The deal is one of the biggest in an industry which operates on low profit margins and spends an average of $1-2 million on a film.
Such was the success of Sholay, a 1975 film about two reformed crooks who save a village from a neurotic, foul-mouthed bandit, that it ran in theatres for years and arguably became the greatest Bollywood film ever made.
The characters -- especially of the tobacco-chewing, maniacal villain with a staccato laughter -- became cinematic legends and inspired scores of films.
The film was repackaged at various times, but an official remake is now going to be made by the Pritish Nandy Communications which has signed a deal with the producers of the original.<b1>
The plan is to film a remake, a prequel, a sequel and an animated version of Sholay.
"The creatives are being discussed," Pritish Nandy, head of the studio known to promote experimental cinema aimed at multiplex audiences, told Reuters.
"As for the size, it could be $100 million.
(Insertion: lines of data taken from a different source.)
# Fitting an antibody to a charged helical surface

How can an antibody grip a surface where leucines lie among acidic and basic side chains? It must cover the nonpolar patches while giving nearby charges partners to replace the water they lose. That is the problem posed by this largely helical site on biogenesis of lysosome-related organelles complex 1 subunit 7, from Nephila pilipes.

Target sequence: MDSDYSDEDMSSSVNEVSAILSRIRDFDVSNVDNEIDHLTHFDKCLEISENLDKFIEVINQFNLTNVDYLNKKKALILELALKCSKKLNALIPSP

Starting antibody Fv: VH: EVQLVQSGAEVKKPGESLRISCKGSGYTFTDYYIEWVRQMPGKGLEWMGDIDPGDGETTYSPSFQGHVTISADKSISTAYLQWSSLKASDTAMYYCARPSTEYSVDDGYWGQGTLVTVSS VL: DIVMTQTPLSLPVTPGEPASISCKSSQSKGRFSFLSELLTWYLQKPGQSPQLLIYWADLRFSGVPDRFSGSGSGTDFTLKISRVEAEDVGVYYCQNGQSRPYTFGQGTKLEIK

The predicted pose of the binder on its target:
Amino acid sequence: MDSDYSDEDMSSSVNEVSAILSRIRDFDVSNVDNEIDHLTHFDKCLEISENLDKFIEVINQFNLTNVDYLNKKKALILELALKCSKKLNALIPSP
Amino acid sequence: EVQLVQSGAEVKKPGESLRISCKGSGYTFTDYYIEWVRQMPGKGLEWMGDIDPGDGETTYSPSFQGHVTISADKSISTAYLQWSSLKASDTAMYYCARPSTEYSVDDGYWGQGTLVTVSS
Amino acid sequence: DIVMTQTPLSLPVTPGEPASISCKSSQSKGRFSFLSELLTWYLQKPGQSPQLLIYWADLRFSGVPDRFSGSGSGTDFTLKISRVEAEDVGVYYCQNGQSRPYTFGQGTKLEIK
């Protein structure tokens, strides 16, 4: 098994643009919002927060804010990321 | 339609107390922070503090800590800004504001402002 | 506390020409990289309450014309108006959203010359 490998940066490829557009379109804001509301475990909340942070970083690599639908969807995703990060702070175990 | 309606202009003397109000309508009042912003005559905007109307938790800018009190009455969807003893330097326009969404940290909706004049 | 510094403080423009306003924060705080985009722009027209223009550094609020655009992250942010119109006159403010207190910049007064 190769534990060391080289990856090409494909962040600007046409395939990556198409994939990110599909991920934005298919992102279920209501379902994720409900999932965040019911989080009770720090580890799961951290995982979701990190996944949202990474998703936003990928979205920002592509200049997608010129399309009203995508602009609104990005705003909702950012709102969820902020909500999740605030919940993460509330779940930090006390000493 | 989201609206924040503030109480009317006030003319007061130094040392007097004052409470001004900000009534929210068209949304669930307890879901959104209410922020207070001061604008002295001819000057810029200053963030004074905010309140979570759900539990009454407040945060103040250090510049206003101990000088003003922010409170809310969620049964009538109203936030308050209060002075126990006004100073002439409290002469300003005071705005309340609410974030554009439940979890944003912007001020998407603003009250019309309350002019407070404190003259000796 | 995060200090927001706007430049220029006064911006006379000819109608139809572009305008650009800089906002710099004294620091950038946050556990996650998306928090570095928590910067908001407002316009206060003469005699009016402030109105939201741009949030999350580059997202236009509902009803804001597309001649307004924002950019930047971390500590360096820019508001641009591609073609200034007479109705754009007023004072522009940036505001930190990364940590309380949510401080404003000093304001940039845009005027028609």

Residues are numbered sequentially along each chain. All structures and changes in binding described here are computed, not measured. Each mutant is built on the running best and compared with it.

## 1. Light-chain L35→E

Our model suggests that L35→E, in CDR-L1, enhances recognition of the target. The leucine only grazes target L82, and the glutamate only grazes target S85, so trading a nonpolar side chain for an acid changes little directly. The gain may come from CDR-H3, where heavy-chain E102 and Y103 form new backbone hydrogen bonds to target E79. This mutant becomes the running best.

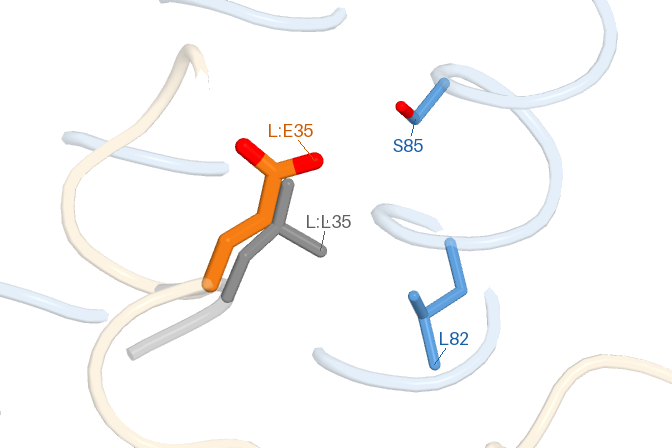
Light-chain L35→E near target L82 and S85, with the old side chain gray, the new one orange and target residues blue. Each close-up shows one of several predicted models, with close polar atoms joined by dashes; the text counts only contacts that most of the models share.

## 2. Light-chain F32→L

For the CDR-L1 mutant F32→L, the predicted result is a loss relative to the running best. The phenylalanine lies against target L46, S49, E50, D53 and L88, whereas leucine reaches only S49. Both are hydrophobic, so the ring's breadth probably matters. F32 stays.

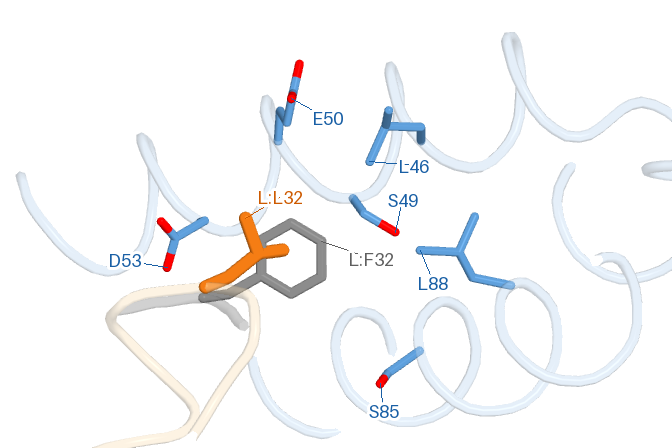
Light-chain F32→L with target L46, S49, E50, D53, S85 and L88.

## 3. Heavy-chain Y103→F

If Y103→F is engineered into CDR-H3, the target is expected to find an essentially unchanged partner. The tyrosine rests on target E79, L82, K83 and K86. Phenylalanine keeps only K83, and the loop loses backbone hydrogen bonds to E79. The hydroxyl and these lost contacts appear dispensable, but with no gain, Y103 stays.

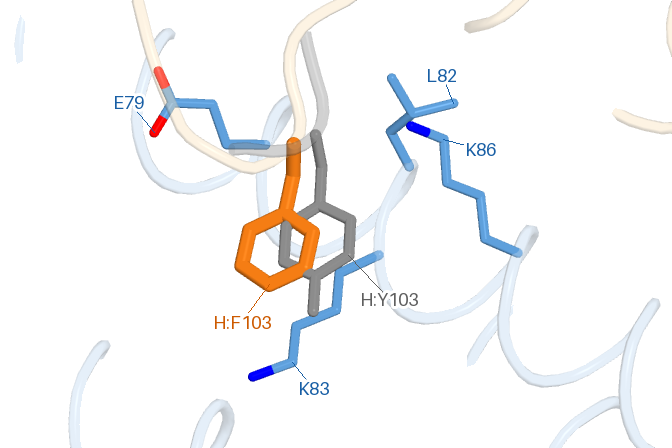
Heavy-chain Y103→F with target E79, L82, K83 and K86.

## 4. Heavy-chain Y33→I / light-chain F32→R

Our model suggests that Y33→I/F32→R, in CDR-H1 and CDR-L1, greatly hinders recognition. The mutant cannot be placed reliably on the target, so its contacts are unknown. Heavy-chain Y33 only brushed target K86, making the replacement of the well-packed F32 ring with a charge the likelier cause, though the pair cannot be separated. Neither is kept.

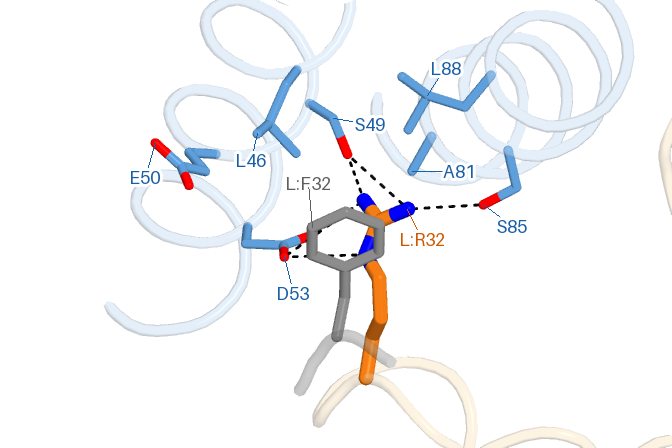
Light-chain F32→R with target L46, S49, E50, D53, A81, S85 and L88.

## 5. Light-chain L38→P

It could be more, we really don't know at this stage," Nandy said. "But yes, $100 million seems reasonably close to it."
Work on the animated version will start in a month or so. "The remake would start almost simultaneously," Nandy said.
The latest attempt to remake Sholay sparked a copyright controversy.
Filmmaker Ram Gopal Varma, who reversed roles of some of the characters in his remake and added his own to the story, has had to rename the film as Ram Gopal Varma Ki Aag and is releasing it on Friday.